WHAT YOU WILL DO>
Within the records, which lines hold the string "pose"? Report each one by copying it.

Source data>
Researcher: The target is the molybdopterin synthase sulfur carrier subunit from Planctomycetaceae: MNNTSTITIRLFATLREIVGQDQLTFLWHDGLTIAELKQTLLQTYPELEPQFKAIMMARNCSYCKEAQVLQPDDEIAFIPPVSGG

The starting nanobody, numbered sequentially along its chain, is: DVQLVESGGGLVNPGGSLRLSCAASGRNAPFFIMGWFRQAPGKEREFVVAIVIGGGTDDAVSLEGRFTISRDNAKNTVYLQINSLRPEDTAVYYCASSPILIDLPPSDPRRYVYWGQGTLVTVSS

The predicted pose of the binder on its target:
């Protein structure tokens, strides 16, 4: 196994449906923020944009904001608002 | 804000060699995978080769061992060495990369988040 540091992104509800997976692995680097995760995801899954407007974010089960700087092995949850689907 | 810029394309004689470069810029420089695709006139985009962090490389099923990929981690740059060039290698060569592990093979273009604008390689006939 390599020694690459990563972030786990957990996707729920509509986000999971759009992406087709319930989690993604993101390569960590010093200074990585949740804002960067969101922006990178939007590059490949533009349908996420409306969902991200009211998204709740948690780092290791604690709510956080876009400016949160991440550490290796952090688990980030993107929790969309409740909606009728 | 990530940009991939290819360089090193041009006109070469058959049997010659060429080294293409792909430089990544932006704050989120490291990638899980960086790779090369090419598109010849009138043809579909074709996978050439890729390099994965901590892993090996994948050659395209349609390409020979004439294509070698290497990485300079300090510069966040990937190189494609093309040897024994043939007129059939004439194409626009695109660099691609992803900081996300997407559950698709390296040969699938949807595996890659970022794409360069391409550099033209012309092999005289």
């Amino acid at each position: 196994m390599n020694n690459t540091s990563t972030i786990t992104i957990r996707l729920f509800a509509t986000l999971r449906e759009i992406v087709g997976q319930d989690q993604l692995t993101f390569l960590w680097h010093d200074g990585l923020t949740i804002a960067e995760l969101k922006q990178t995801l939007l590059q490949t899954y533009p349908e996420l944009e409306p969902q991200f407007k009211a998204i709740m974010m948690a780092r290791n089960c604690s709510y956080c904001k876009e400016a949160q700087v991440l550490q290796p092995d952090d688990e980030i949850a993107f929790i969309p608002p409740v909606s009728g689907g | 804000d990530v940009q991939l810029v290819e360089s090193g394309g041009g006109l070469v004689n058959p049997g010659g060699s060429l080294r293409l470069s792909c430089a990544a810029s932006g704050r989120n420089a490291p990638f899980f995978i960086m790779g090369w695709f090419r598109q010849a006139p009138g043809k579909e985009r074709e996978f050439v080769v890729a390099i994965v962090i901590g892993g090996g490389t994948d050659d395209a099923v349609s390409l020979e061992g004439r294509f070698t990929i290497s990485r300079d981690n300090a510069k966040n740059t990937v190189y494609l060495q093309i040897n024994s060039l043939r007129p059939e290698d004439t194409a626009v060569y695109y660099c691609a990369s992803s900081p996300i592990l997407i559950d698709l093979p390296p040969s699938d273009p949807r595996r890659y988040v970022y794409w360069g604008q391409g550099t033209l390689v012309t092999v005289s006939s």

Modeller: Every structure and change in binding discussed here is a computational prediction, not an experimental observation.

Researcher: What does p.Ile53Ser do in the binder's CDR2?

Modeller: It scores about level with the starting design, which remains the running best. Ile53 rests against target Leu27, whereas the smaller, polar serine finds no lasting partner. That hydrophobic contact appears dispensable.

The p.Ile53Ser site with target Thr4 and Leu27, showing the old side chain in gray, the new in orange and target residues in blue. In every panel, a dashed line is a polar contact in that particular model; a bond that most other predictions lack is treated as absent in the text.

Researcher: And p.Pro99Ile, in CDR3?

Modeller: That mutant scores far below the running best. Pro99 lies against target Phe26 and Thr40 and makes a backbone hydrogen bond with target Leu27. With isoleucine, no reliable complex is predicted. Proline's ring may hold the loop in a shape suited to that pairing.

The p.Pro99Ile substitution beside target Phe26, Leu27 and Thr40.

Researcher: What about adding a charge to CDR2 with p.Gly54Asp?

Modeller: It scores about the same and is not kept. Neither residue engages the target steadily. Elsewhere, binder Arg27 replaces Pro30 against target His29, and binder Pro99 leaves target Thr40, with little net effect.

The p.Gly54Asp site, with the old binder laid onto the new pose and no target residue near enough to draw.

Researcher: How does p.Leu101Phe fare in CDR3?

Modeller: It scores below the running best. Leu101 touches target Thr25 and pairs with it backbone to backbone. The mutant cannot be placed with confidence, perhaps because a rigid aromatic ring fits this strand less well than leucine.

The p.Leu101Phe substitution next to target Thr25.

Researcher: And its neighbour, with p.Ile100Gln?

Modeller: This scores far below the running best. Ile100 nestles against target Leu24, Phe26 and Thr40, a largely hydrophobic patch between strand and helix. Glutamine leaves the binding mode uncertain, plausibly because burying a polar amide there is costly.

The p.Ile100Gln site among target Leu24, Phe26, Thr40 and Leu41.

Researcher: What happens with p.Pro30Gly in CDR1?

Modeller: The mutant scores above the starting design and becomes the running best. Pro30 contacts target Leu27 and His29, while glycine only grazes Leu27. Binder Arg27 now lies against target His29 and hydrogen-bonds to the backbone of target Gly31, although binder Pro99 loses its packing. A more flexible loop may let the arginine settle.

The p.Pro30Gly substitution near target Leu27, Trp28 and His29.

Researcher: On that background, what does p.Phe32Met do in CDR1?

WRITTEN REPLY>
The predicted pose of the binder on its target:
The p.Gly54Asp site, with the old binder laid onto the new pose and no target residue near enough to draw.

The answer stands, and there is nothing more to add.